→ **INFORMATION PROVIDED**
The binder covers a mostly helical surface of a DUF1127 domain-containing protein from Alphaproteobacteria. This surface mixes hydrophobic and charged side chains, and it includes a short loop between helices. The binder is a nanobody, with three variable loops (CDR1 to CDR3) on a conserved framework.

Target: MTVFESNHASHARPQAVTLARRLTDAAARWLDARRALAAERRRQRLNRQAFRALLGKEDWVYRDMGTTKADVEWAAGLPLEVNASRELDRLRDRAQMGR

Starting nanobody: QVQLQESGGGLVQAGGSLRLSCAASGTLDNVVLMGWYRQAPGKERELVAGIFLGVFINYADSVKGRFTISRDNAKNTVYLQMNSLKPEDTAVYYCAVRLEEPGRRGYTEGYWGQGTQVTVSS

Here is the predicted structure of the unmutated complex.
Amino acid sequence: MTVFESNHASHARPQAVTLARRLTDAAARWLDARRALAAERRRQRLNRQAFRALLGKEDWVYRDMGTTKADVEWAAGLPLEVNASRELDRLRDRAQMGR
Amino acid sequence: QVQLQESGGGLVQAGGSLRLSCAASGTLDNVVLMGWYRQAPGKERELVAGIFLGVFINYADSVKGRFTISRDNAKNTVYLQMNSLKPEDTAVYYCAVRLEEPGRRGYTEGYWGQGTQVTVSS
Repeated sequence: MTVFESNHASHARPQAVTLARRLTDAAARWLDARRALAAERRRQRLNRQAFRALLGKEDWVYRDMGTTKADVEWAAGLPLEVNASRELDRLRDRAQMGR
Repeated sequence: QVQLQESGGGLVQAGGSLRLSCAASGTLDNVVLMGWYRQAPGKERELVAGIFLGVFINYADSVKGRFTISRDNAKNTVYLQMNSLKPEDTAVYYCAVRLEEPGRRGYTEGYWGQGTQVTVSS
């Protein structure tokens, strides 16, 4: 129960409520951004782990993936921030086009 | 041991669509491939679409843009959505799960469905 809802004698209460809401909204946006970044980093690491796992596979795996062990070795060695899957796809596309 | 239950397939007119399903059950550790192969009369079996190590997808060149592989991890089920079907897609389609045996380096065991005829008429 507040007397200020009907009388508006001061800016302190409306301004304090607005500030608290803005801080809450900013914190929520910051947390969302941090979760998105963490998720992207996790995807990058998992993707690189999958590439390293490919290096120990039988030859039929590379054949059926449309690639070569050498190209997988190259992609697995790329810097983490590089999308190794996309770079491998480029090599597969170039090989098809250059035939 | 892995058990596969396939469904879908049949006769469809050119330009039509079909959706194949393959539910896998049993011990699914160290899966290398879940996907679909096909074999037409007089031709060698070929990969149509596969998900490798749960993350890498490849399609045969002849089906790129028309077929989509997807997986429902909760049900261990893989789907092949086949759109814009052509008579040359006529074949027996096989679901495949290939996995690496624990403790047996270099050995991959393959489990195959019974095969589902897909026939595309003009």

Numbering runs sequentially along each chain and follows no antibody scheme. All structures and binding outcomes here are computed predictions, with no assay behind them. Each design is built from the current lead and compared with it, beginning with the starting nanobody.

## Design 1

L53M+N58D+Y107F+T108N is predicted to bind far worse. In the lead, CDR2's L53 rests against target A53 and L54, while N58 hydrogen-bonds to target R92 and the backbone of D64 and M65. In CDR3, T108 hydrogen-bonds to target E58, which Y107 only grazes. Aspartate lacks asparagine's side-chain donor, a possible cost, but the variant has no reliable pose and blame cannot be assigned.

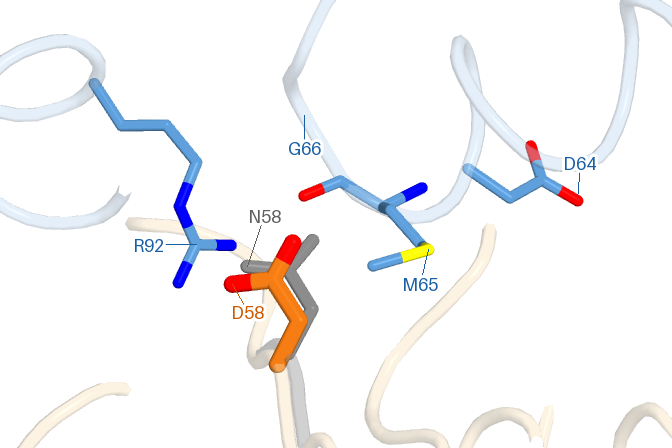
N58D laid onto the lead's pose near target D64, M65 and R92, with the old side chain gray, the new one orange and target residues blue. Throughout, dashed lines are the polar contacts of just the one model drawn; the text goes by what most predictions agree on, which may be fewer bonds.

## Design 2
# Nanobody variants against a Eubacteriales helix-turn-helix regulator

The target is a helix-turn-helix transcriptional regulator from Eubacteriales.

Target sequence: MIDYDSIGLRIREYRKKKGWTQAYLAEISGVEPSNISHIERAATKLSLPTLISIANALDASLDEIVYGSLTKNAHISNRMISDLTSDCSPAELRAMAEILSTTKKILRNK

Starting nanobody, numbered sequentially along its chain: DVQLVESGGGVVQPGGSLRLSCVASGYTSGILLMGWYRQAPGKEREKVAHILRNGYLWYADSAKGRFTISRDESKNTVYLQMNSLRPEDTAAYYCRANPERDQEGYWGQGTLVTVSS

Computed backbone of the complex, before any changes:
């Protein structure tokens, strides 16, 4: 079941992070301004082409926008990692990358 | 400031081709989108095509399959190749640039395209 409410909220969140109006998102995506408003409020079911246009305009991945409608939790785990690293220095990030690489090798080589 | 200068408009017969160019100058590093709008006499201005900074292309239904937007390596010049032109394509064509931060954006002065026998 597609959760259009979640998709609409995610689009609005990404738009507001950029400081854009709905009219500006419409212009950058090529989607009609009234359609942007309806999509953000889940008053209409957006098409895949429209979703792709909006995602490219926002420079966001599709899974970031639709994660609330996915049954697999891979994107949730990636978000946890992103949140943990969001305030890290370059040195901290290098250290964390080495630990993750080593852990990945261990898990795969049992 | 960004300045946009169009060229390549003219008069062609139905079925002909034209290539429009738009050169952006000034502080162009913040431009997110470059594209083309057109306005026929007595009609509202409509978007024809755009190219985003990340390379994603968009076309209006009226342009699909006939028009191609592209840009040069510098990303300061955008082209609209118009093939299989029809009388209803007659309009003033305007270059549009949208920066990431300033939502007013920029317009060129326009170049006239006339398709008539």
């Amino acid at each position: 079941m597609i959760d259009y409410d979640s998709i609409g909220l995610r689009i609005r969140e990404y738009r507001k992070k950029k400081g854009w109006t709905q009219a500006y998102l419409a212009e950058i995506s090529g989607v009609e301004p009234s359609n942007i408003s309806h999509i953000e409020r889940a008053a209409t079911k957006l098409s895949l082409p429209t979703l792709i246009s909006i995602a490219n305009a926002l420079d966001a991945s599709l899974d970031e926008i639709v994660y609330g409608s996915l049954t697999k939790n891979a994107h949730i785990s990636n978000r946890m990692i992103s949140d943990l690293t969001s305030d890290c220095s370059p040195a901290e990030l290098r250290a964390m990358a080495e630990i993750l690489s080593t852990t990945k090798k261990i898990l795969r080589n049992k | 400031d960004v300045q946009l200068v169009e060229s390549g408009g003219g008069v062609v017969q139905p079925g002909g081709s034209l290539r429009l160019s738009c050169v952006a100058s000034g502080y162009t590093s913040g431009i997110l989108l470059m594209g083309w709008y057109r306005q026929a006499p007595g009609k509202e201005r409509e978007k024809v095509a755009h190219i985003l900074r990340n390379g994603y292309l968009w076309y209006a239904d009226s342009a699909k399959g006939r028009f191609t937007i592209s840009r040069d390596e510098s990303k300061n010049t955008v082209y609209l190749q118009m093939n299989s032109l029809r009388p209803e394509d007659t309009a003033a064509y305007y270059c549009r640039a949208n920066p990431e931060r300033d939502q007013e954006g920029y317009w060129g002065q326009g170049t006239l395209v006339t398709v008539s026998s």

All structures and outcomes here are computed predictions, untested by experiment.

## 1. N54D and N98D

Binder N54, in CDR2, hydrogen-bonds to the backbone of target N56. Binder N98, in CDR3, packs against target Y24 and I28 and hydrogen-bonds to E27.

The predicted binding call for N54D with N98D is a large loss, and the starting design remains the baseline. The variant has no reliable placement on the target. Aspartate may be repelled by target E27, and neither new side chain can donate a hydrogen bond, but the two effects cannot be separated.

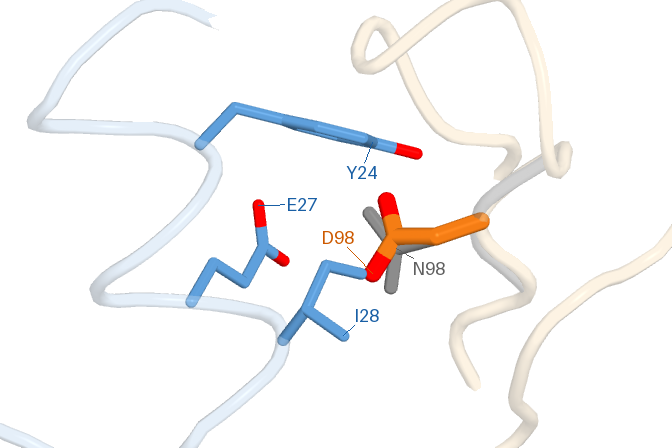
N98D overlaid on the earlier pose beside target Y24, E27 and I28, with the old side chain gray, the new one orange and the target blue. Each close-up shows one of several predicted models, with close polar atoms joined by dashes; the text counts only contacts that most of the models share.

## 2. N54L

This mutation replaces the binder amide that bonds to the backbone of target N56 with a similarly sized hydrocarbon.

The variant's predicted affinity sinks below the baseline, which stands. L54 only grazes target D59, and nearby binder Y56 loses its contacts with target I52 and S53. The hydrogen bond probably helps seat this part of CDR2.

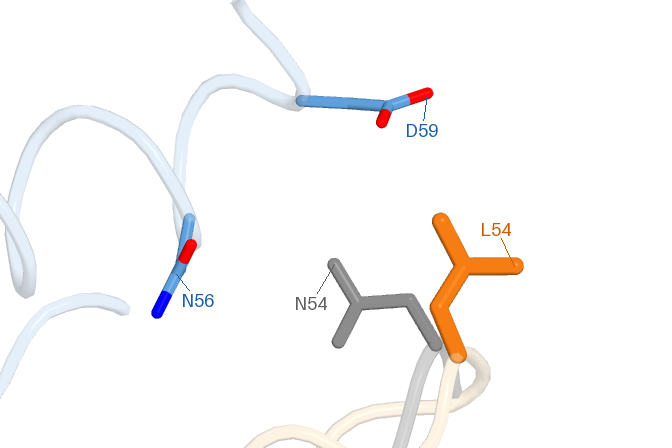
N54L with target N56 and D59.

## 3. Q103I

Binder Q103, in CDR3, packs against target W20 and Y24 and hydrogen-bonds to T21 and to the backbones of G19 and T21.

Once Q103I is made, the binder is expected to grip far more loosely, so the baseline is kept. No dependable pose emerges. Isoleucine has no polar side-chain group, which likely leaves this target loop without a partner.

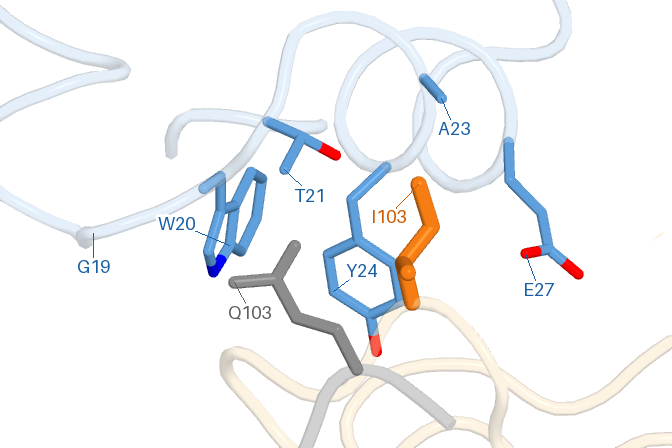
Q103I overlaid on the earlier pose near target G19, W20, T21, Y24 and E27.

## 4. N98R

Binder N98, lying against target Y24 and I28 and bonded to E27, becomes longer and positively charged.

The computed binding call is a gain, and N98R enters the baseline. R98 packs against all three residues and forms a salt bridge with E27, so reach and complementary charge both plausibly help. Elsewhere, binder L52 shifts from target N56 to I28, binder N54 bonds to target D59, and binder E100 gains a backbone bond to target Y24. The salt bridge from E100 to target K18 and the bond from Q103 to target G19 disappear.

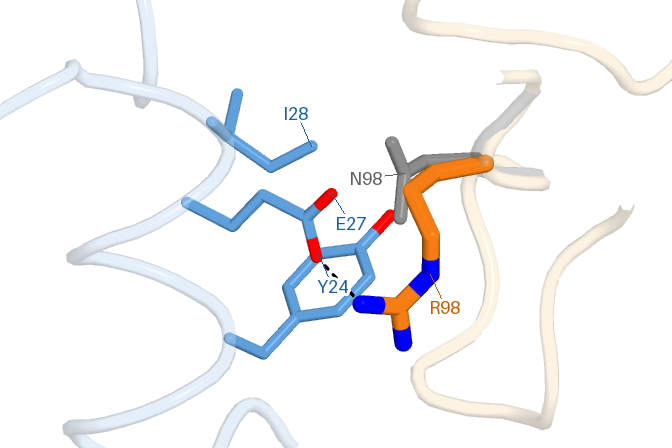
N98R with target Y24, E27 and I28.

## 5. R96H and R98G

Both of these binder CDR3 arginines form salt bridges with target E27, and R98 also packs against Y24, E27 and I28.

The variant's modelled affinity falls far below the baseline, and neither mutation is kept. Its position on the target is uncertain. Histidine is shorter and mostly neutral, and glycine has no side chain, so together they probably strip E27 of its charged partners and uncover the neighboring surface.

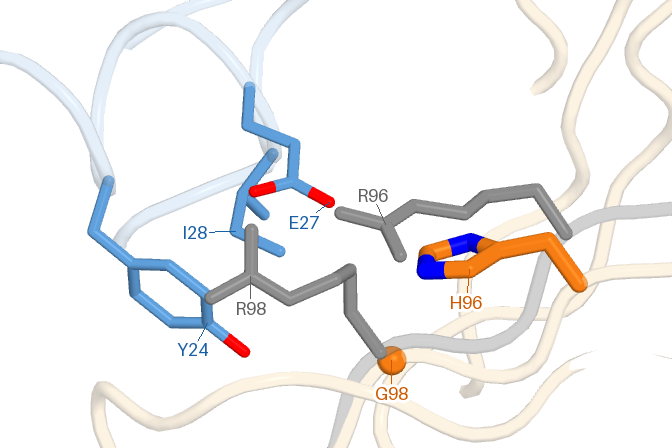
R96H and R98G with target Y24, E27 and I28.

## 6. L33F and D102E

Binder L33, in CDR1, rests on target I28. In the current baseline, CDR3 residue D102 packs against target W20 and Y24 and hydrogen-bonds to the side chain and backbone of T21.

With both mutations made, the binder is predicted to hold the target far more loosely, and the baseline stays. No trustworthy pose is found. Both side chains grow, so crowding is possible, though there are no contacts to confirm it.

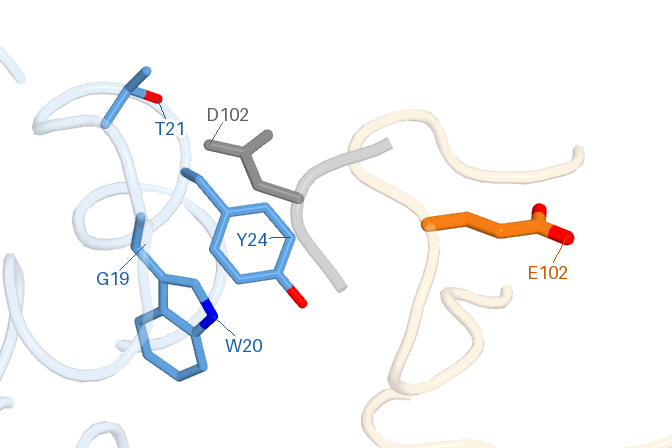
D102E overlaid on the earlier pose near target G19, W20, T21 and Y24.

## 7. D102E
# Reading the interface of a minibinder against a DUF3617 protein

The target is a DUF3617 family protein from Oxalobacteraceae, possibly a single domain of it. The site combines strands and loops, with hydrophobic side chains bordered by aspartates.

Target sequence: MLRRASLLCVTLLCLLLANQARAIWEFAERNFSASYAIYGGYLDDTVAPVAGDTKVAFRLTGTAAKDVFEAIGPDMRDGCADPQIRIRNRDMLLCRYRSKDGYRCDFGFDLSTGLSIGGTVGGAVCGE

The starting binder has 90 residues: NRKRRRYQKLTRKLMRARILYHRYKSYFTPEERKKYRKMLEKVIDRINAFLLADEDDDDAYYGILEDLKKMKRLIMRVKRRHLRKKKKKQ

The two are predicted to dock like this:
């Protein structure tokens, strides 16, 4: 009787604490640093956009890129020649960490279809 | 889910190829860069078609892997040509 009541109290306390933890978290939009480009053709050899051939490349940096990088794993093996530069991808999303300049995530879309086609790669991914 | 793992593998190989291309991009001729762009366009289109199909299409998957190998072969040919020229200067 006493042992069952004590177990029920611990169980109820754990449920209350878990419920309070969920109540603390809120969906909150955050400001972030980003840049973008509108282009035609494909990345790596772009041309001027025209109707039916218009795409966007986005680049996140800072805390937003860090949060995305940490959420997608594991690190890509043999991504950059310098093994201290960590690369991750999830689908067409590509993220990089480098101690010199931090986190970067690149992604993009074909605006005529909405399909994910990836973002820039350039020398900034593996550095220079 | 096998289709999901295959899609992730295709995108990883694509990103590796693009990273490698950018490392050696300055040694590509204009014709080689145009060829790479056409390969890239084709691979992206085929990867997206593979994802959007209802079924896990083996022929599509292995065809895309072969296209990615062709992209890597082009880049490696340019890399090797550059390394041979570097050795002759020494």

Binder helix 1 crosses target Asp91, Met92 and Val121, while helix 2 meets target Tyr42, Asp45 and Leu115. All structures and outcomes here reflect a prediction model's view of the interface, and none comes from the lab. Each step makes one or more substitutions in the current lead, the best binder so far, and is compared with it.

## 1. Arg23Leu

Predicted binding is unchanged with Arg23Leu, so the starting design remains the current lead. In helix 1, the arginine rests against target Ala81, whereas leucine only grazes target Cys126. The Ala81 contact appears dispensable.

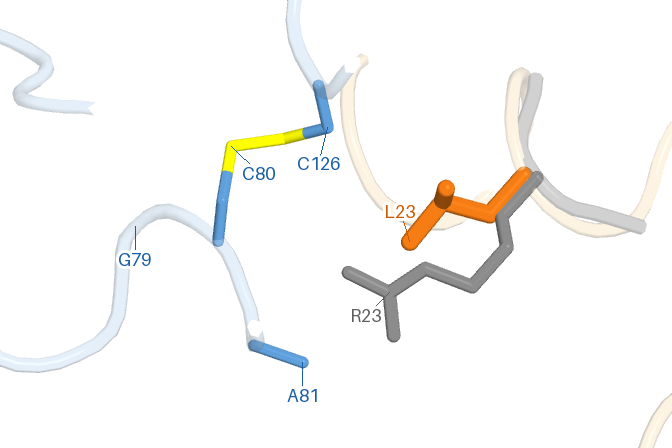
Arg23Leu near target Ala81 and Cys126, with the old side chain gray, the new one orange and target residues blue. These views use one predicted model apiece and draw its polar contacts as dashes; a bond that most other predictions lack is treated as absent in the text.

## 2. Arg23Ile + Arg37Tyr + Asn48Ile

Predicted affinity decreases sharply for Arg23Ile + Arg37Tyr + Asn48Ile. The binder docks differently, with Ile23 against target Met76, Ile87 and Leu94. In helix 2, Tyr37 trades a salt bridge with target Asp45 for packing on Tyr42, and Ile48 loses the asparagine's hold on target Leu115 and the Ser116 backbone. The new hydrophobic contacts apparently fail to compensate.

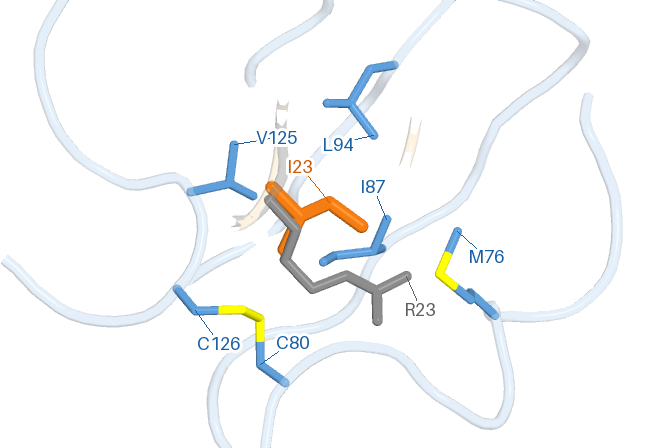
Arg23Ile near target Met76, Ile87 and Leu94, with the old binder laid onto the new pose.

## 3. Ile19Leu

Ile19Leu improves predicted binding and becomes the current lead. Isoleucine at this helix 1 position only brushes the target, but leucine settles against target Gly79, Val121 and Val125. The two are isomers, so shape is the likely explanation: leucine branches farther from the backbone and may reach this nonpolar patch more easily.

→ **ASSIGNMENT**
After reading the entries above, state the number of lines that contain the word "regulator", adding nothing else.

→ **ANSWER AREA**
2